◆ **MATERIAL FOR THIS EXERCISE**
:::::

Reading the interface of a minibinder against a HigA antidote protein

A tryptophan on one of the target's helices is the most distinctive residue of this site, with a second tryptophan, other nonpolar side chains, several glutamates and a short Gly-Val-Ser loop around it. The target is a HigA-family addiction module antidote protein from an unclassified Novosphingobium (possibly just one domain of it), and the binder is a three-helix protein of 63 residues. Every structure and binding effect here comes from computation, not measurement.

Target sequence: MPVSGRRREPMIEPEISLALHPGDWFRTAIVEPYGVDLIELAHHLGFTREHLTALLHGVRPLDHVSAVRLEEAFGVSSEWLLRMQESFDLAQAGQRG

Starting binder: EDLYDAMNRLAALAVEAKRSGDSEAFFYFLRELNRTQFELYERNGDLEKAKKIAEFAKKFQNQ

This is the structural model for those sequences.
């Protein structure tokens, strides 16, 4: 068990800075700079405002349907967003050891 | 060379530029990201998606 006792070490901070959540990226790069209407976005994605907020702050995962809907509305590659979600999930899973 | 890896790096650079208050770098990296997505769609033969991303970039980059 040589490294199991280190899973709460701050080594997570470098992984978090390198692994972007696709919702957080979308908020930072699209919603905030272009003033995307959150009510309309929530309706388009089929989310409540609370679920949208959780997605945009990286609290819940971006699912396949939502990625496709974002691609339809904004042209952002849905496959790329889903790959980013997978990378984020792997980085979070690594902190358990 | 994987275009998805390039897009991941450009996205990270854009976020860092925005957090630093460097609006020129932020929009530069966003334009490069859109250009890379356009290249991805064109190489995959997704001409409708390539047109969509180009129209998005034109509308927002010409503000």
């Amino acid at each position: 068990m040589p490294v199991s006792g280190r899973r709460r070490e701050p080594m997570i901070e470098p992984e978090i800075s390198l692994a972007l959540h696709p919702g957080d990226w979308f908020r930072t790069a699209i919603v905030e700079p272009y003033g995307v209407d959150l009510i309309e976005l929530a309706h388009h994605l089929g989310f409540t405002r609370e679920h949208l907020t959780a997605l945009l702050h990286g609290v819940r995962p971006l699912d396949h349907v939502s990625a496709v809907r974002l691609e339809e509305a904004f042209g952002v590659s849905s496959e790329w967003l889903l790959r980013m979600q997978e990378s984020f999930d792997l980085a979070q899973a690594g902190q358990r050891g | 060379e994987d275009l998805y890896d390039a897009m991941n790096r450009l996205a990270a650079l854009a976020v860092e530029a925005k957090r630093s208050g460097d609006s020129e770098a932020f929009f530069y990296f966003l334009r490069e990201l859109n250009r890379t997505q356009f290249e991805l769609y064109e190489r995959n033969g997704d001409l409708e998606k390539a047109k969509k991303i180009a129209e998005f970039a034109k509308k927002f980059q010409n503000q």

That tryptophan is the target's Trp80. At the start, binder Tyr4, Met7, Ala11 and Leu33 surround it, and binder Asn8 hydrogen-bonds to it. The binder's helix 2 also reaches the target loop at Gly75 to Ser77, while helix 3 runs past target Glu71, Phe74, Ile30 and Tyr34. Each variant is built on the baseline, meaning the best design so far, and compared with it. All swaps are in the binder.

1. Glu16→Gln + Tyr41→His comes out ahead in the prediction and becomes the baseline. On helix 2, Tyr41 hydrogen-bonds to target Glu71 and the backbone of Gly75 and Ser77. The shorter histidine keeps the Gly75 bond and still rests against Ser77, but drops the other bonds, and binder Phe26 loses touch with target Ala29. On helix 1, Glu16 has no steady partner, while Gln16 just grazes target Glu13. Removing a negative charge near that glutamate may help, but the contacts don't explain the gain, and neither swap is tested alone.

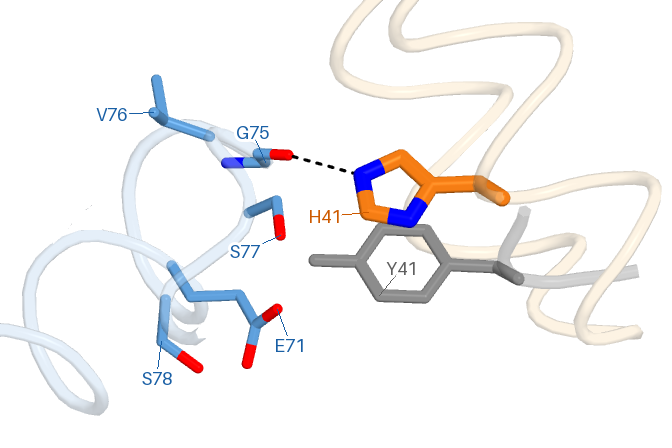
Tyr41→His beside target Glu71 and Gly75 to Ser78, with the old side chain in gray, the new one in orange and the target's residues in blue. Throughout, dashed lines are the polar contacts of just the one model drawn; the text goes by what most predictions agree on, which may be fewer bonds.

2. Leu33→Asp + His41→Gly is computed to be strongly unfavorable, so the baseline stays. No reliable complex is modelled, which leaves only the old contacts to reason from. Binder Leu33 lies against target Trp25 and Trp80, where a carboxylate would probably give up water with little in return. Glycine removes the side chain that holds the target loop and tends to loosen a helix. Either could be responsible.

:::::

◆ **EXERCISE OBJECTIVE**
Please reproduce, exactly as they appear above, the lines from the line containing "A tryptophan on" up to and including the line containing "This is the".

◆ **COMPLETED TASK**
A tryptophan on one of the target's helices is the most distinctive residue of this site, with a second tryptophan, other nonpolar side chains, several glutamates and a short Gly-Val-Ser loop around it. The target is a HigA-family addiction module antidote protein from an unclassified Novosphingobium (possibly just one domain of it), and the binder is a three-helix protein of 63 residues. Every structure and binding effect here comes from computation, not measurement.

Target sequence: MPVSGRRREPMIEPEISLALHPGDWFRTAIVEPYGVDLIELAHHLGFTREHLTALLHGVRPLDHVSAVRLEEAFGVSSEWLLRMQESFDLAQAGQRG

Starting binder: EDLYDAMNRLAALAVEAKRSGDSEAFFYFLRELNRTQFELYERNGDLEKAKKIAEFAKKFQNQ

This is the structural model for those sequences.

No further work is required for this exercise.